• [Exercise instructions]
Take each line of the data that contains the string "Geomicrobium" and copy it.

• [Supplied records]
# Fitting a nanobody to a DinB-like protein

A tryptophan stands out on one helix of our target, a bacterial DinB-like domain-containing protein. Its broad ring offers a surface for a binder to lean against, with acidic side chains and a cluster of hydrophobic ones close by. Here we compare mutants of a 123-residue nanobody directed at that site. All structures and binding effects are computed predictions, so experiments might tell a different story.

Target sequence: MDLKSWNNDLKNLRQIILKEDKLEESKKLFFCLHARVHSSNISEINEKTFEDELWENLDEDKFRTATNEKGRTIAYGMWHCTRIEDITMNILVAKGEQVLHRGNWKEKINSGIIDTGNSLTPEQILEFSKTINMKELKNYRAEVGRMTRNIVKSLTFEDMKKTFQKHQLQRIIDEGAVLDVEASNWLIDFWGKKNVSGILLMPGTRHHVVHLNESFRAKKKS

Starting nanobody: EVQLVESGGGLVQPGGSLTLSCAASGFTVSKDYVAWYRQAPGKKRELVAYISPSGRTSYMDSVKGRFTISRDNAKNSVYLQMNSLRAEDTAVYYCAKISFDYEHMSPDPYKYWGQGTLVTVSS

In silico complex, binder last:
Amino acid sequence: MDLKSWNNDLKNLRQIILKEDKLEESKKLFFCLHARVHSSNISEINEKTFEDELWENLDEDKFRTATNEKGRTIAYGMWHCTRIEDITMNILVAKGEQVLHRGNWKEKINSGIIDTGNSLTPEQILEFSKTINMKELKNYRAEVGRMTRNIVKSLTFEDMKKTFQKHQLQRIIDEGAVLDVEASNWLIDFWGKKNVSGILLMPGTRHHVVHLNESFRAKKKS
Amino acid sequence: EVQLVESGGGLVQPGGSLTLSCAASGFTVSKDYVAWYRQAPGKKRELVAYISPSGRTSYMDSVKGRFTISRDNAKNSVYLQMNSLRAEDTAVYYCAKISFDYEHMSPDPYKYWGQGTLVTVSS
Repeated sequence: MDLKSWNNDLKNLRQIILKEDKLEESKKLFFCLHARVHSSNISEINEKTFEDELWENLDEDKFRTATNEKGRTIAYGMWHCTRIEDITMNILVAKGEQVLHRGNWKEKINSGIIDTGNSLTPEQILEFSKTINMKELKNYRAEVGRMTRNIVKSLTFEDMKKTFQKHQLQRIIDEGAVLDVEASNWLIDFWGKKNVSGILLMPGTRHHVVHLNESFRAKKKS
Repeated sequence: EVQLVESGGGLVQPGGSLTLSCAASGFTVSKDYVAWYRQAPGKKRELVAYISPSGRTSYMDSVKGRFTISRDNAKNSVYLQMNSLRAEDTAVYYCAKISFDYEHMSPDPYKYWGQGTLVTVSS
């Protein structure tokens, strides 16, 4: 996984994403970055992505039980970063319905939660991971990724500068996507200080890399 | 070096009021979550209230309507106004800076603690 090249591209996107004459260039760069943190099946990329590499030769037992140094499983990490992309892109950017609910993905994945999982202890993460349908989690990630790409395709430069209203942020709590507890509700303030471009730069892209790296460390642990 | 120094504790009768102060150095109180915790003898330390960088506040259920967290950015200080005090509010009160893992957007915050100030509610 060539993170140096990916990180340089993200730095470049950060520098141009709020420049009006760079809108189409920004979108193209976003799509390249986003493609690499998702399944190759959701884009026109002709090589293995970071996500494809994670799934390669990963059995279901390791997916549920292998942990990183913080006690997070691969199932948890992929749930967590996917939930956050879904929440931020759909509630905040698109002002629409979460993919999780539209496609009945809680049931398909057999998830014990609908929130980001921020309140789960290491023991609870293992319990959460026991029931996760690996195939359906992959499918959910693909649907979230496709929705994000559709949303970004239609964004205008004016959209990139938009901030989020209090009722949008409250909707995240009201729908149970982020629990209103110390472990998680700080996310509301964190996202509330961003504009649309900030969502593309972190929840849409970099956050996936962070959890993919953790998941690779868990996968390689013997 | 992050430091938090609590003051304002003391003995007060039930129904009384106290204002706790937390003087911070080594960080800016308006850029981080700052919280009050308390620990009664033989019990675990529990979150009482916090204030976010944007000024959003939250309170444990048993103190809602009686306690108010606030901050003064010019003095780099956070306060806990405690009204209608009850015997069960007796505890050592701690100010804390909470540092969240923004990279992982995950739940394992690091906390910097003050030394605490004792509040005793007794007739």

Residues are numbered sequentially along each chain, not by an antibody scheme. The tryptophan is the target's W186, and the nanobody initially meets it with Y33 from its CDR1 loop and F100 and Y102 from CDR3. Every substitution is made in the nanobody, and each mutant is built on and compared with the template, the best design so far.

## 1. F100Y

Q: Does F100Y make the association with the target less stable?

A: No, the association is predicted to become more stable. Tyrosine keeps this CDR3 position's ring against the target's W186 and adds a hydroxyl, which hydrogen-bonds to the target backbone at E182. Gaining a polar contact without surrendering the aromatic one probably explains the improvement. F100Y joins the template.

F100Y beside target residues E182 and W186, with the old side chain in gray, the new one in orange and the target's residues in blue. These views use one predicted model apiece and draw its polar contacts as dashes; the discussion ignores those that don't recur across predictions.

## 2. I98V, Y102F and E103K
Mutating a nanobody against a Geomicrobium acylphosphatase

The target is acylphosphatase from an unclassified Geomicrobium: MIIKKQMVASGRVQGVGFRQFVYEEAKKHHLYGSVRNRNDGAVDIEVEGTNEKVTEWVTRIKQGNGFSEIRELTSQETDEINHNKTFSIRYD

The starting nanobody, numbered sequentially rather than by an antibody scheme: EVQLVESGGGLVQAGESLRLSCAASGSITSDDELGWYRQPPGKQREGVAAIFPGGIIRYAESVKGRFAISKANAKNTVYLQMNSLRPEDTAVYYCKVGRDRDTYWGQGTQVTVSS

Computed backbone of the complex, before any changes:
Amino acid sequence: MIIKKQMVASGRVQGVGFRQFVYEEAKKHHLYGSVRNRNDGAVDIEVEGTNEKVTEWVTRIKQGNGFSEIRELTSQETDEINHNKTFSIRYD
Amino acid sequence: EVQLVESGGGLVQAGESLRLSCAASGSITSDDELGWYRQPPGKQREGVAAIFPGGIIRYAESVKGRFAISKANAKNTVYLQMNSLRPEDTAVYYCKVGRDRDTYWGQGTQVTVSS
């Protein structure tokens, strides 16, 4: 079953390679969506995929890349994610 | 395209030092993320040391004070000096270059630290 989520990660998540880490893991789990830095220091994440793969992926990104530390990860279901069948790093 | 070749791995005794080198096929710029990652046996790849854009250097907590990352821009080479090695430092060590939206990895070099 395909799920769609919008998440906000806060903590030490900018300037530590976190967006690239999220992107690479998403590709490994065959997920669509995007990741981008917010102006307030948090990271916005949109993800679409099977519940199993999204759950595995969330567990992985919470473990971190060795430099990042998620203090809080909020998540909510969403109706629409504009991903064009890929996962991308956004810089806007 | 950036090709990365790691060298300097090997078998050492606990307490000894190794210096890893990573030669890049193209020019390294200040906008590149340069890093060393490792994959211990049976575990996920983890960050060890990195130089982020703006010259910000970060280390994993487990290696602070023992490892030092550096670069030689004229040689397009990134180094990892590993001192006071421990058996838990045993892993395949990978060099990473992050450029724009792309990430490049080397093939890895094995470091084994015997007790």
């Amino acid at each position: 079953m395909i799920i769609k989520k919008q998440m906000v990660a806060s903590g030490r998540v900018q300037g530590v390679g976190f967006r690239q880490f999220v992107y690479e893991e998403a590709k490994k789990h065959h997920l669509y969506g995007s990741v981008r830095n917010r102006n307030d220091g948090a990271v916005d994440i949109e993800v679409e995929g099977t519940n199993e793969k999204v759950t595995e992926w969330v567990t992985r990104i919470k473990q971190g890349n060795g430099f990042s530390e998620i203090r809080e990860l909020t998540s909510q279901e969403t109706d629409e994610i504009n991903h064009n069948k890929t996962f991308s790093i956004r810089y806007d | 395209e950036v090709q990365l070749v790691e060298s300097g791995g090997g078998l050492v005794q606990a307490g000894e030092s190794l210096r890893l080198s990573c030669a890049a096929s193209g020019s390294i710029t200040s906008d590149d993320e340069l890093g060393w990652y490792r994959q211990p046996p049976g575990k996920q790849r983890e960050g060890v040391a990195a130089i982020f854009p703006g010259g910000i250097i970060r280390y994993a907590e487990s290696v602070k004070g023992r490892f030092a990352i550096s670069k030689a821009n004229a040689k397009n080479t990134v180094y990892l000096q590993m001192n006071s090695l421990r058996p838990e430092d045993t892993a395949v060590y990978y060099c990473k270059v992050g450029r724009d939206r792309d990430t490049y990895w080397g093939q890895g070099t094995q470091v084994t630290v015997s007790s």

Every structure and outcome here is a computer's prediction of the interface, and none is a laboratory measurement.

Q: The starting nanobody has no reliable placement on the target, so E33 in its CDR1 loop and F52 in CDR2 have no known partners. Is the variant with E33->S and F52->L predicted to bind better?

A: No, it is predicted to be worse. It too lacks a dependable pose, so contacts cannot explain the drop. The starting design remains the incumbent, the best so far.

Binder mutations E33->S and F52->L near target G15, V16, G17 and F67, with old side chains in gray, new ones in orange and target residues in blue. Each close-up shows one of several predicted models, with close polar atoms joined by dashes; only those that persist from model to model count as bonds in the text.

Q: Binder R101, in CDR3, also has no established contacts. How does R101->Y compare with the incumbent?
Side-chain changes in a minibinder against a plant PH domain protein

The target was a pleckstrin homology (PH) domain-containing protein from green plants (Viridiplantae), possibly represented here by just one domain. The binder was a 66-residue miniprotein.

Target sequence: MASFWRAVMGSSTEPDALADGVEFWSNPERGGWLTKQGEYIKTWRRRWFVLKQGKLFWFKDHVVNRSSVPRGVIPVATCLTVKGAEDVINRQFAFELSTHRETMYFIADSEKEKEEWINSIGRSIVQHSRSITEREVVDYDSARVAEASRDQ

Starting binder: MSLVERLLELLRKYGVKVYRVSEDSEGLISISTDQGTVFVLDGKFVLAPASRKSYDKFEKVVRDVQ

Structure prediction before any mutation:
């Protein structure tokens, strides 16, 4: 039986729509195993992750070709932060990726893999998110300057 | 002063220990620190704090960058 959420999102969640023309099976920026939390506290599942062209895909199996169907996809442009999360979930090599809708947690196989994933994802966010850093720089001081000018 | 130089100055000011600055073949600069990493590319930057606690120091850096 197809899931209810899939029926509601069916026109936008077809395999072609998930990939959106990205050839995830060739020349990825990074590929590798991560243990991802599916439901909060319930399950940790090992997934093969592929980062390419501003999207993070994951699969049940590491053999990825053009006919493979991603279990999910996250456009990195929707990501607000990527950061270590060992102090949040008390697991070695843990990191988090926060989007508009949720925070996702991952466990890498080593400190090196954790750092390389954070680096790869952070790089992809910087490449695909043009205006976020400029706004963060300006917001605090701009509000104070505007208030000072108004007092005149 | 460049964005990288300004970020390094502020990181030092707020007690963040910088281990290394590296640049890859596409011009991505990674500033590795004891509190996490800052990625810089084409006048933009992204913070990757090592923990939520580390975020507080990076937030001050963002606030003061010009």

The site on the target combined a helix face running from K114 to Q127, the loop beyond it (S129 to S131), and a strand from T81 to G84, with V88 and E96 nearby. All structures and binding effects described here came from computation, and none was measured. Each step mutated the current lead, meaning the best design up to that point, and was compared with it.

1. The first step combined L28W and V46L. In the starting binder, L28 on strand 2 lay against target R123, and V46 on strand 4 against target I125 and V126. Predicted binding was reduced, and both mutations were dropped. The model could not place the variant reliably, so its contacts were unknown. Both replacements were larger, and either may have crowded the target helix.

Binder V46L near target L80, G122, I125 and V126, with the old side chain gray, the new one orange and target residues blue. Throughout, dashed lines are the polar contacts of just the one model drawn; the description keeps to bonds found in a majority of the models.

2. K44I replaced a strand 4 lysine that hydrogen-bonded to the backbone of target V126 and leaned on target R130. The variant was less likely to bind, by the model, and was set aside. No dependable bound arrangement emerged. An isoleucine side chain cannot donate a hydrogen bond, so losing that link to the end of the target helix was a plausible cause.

• [Your response]
Mutating a nanobody against a Geomicrobium acylphosphatase
The target is acylphosphatase from an unclassified Geomicrobium: MIIKKQMVASGRVQGVGFRQFVYEEAKKHHLYGSVRNRNDGAVDIEVEGTNEKVTEWVTRIKQGNGFSEIRELTSQETDEINHNKTFSIRYD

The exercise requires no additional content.